In Syria, a parallel drama is unfolding with the Kurdish-led Syrian Democratic Forces (SDF), the U.S.-allied militia that battled ISIS. After over a decade of civil war, a new interim government in Damascus (dominated by the Islamist faction Hay’at Tahrir al-Sham, HTS) reached a deal in March 2025 to integrate the SDF’s fighters into the Syrian national army. On paper, this was a reconciliation effort meant to reunify Syria. But here too, the context raises questions. This deal came amid a U.S. military drawdown in Syria and intense pressure from neighboring Turkey, which views the Kurdish YPG (core of the SDF) as a terrorist extension of its own insurgent PKK. Washington quietly brokered and pushed the March agreement: analysts note that Kurdish interests were ultimately “overtaken by the larger US goal of fostering ties with Syria’s new regime, likely with the goal of encouraging it to establish relations with Israel”. In other words, the SDF’s capitulation was part of a bigger picture – removing an obstacle to a post-war regional alignment. The U.S. ambassador and envoy for Syria, Tom Barrack, shuttled between the Syrian government and the Kurds to iron out the details, urging the SDF to accept that “Syria is one country, one army, one people” and to lay down their arms in exchange for integration. Barrack praised Damascus’s “great job” presenting terms and said he hoped the SDF would join the national army quickly. Notably, this U.S.-steered plan came with an implicit expectation: a unified new Syrian state would eventually make peace with Israel. Barrack himself downplayed rumors of imminent Syria-Israel talks, but affirmed that regional normalization with Israel “should happen, and it’ll happen… slowly” as trust builds.

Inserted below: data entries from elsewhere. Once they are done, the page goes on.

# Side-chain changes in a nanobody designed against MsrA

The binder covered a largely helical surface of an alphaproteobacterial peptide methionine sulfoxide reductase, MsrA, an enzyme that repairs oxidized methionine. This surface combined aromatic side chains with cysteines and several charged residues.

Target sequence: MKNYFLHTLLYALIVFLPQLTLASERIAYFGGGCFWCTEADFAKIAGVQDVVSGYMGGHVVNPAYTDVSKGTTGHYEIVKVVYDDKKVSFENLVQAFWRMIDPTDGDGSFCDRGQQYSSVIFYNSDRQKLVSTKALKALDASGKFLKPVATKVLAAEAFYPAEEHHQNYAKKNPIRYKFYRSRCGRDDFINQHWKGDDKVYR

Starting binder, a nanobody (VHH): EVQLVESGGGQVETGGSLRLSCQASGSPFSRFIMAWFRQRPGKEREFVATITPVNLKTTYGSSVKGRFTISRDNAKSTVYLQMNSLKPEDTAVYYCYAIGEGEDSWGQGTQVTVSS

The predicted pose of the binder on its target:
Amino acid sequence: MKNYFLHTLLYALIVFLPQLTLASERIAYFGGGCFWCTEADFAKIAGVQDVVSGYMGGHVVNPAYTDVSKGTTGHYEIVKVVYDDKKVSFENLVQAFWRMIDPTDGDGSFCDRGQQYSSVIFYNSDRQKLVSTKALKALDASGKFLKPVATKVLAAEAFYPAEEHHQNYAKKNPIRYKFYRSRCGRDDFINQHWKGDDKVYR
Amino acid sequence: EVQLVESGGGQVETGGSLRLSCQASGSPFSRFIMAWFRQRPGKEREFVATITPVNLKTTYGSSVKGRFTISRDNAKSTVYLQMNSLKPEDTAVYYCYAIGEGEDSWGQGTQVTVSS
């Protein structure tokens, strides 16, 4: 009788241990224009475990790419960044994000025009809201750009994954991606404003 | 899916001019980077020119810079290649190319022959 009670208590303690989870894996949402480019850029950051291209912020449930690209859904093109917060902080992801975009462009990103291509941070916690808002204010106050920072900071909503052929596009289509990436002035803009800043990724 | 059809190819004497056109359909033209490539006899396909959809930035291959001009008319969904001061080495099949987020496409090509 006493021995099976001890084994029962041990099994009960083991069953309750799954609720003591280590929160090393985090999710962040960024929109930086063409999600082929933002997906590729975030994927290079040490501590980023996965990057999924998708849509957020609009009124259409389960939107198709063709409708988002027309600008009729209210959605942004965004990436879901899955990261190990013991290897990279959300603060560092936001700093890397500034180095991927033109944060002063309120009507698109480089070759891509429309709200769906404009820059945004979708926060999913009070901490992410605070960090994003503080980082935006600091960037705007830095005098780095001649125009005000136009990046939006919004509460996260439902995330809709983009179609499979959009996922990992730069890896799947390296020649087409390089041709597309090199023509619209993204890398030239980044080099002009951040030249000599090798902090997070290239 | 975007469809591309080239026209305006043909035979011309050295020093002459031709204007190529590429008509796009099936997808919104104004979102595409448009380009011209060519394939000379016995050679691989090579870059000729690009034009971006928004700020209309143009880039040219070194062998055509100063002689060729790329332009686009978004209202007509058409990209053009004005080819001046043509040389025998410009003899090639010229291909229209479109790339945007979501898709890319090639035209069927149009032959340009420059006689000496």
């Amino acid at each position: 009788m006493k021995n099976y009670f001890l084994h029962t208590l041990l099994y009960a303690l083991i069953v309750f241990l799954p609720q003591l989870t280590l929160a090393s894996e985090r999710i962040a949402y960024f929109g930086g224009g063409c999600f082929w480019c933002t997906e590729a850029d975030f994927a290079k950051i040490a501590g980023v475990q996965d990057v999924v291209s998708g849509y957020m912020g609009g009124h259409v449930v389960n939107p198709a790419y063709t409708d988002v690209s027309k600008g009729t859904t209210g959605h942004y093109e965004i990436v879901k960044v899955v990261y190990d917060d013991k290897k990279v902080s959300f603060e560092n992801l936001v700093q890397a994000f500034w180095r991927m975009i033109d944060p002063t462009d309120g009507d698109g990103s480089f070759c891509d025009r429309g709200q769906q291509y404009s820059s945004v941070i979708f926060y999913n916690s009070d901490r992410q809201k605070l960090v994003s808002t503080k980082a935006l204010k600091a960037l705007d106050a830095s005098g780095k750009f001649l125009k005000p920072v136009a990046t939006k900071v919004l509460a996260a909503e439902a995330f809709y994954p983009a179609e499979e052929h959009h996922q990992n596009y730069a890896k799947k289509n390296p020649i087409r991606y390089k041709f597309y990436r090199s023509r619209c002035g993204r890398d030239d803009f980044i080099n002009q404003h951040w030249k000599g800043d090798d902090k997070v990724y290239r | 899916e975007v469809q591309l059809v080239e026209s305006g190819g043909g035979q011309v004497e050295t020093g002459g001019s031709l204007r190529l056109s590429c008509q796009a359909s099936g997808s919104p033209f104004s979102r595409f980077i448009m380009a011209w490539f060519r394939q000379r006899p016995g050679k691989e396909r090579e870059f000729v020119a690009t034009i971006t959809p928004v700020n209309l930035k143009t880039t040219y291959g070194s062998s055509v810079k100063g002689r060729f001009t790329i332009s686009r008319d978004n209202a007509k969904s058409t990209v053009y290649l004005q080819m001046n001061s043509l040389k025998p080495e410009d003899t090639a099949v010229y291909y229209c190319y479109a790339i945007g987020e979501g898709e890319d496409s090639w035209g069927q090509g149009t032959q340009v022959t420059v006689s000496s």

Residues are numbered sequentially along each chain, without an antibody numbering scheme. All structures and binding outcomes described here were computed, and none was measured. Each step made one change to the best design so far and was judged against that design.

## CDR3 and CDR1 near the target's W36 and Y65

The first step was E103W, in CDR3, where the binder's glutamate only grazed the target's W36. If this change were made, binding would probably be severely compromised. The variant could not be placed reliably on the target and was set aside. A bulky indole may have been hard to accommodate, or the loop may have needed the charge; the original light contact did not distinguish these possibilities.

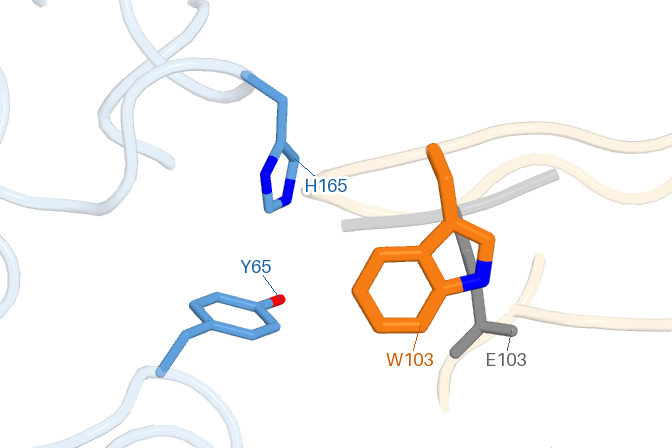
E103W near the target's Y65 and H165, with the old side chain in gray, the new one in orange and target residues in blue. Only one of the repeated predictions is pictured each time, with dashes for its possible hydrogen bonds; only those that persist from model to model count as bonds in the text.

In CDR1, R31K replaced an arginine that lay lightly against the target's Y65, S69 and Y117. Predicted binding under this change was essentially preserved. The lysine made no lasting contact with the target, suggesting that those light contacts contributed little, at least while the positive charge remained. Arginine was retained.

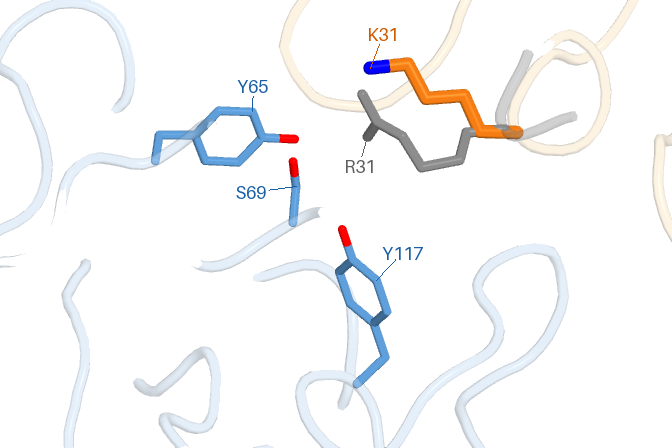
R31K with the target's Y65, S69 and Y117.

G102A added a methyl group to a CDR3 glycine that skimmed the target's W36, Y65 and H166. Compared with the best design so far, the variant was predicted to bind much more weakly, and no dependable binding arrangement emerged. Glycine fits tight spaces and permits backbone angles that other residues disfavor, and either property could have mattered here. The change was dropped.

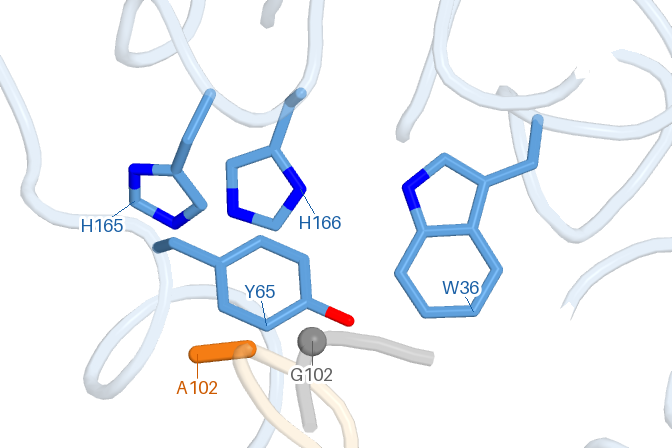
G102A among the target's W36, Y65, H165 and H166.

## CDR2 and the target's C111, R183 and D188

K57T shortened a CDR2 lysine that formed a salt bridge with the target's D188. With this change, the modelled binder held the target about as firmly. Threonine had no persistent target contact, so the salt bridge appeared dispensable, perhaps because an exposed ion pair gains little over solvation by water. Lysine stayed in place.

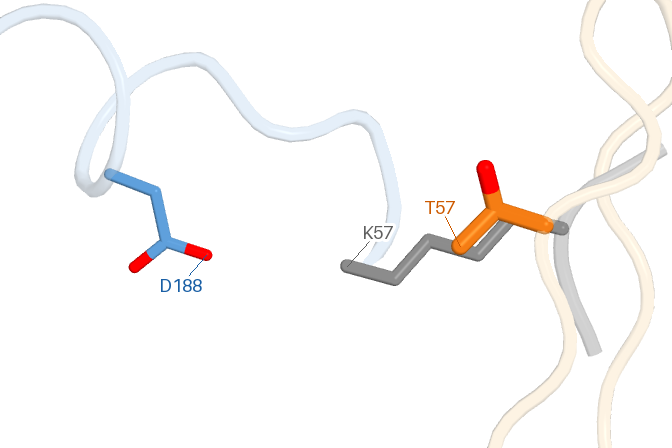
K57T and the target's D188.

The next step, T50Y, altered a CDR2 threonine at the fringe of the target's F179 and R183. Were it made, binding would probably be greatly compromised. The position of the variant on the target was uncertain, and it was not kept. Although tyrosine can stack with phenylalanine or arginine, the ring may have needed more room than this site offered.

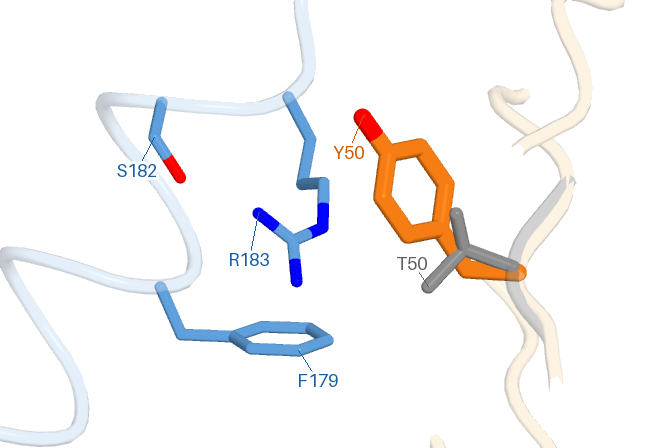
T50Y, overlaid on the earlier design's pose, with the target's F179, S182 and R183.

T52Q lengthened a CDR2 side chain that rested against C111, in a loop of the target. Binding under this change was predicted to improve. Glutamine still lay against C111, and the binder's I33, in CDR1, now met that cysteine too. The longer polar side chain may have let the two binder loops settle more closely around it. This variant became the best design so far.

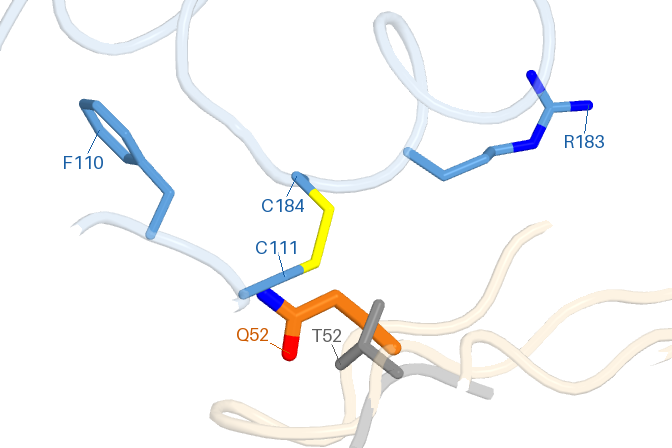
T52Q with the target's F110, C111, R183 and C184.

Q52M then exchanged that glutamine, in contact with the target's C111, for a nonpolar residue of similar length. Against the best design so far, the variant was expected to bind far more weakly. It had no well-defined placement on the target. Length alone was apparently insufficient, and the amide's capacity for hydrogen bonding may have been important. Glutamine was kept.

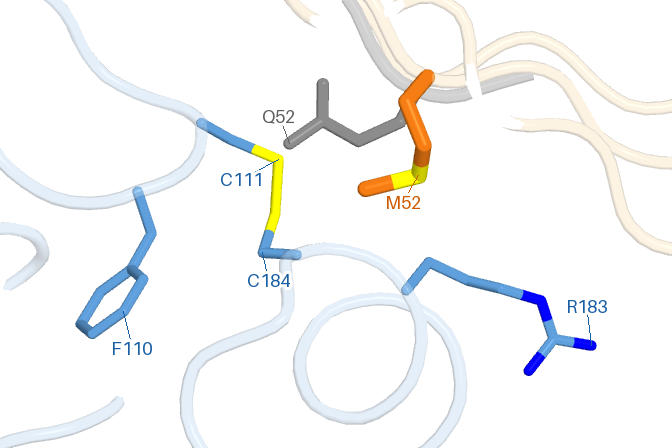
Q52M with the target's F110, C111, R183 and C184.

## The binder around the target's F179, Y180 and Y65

Dismantling Deterrents for a “Greater Israel” Vision
Stripping Hezbollah and the SDF of their weapons aligns closely with the long-term objectives of the “Greater Israel” project often discussed in regional power circles. This concept refers to a strategic vision – attributed to U.S. neoconservatives and Israeli expansionists – to reshape the Middle East so that Israel can integrate economically and militarily dominate without facing potent resistance. In the early 2000s, Turkey’s own Recep Tayyip Erdoğan infamously boasted, “Turkey has a duty in the Middle East… We are one of the co-chairs of the Greater Middle East and North Africa Initiative (BMENA). And we are carrying out this duty.” At the time, Washington described BMENA as promoting democracy and stability. But it was widely seen in the region as Washington’s strategic initiative to re-engineer the region under Israeli tutelage.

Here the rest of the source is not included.